Expected learning outcomes
Knowledge and understanding Students must be able to
1. interpret and extract meaningful information from data visualizations. 2. identify data sources of relevance to global trends. 3. account for basic principles and strategies to create informative and compelling visualizations of data.
Skill and abilities Students must be able to
4. collect, clean, and preprocess data for visualization. 5. create effective data visualizations of global trends using appropriate techniques and software based on the R programming language, and other tools included in the course. 6. choose an appropriate visualization method for a given problem. 7. present and interpret the results of a data visualization.
Judgment and approach Students must be able to
8. critically review visualizations of global trends, identify strengths and weaknesses, and in the latter case suggest improvements. 9. evaluate ethical considerations and potential biases in data visualizations of global trends.
Required Knowledge
The course Business Analytics (15 ECTS) or equivalent. Proficiency in English equivalent to Swedish upper secondary course English B (English/6).
Form of instruction
Learning is supported by lectures, computer lab sessions, seminars and tutoring.
Examination modes
The examination consists of written and/or oral presentations of given assignments, and an individual written hall exam.
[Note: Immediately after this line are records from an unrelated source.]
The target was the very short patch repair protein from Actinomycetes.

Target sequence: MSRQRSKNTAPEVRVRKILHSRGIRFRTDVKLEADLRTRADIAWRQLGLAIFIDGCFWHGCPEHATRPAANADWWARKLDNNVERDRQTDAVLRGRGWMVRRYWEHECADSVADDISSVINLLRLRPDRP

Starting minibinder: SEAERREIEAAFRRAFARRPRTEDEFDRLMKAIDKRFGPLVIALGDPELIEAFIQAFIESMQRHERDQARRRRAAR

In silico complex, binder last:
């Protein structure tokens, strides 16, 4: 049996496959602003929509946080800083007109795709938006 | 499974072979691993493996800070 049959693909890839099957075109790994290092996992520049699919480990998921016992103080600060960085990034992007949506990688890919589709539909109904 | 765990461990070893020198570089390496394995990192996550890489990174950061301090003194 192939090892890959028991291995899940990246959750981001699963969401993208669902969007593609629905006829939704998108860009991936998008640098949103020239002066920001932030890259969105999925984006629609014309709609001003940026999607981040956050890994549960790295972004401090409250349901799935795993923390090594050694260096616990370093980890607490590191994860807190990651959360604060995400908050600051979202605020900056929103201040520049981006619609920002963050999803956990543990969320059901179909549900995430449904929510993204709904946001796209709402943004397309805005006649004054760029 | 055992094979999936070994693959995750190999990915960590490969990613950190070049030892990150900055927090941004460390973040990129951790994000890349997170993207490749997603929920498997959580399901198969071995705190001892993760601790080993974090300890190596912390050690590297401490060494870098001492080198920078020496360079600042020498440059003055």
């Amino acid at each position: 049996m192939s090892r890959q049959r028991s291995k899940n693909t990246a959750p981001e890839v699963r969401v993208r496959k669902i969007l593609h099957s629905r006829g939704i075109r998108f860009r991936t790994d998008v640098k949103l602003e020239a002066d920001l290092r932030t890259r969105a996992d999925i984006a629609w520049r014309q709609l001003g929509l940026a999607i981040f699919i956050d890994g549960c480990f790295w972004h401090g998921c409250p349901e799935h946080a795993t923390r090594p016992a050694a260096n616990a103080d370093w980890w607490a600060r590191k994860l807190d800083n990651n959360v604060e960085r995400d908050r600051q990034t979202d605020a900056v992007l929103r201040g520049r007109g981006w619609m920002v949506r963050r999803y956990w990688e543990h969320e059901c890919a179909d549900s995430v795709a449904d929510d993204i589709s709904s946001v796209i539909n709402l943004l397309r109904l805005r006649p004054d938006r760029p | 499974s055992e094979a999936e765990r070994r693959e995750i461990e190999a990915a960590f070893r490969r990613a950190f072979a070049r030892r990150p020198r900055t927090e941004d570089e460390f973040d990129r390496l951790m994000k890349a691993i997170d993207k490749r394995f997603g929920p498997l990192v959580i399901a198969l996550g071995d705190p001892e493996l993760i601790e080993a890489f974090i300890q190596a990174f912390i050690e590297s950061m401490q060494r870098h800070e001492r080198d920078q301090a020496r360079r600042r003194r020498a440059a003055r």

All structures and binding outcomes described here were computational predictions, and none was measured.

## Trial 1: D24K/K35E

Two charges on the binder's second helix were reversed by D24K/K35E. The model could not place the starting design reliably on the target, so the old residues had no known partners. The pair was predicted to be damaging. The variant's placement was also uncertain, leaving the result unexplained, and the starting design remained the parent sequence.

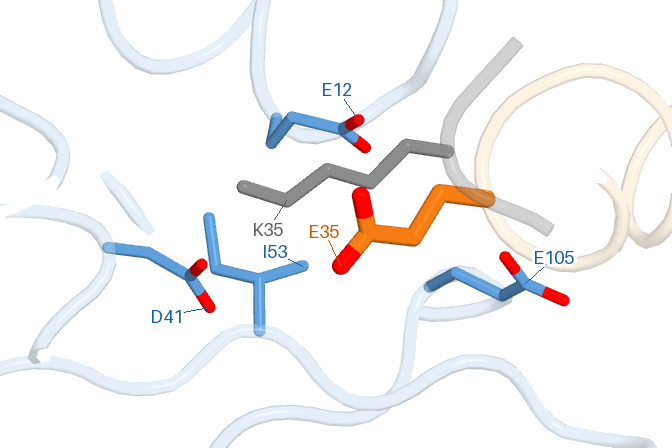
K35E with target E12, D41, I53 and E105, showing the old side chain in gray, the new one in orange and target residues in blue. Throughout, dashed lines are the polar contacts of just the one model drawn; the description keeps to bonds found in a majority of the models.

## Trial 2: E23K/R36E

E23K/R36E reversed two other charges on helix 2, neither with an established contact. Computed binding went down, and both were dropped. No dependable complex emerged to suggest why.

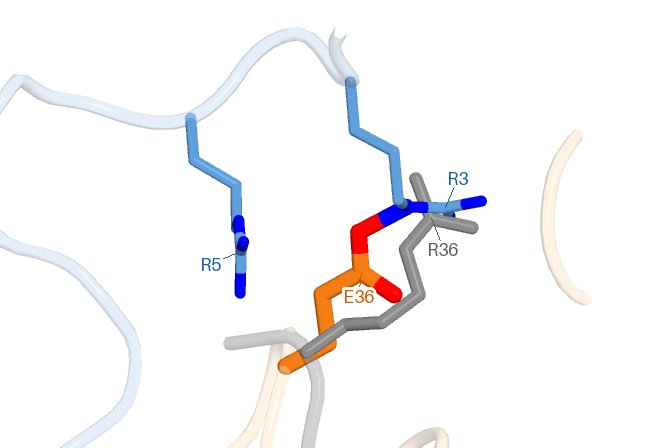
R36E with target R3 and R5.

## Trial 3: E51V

The assignments are carried out as group projects. Opposition of another group's work is also part of the examination. Reports of assignments should be handed in or presented at predetermined dates (deadlines). The individual written hall exam is graded Pass with distinction (VG), Pass (G), or Fail (U), while the group assignments are graded G or U. The grade on the course is Pass with distinction (VG), Pass (G), or Fail (U). For the grade Pass (G) all examinations need at least the grade Pass (G). For the grade Pass with distinction (VG) the student also needs Pass with distinction (VG) on the written exam.
A student who has passed an examination is not allowed to take another examination in order to get a higher grade. For students who do not pass, an additional examination opportunity will be held according to a pre-determined schedule.
A student that has failed an examination on two occasions has a right to have another examiner or grading teacher appointed unless there are special reasons against it. A written request addressed to the Director of Studies should be made no later than two weeks before the next examination opportunity.
Examinations based on the same course syllabus as the ordinary examinations are guaranteed to be offered up to two years after the date of the student's first registration for the course.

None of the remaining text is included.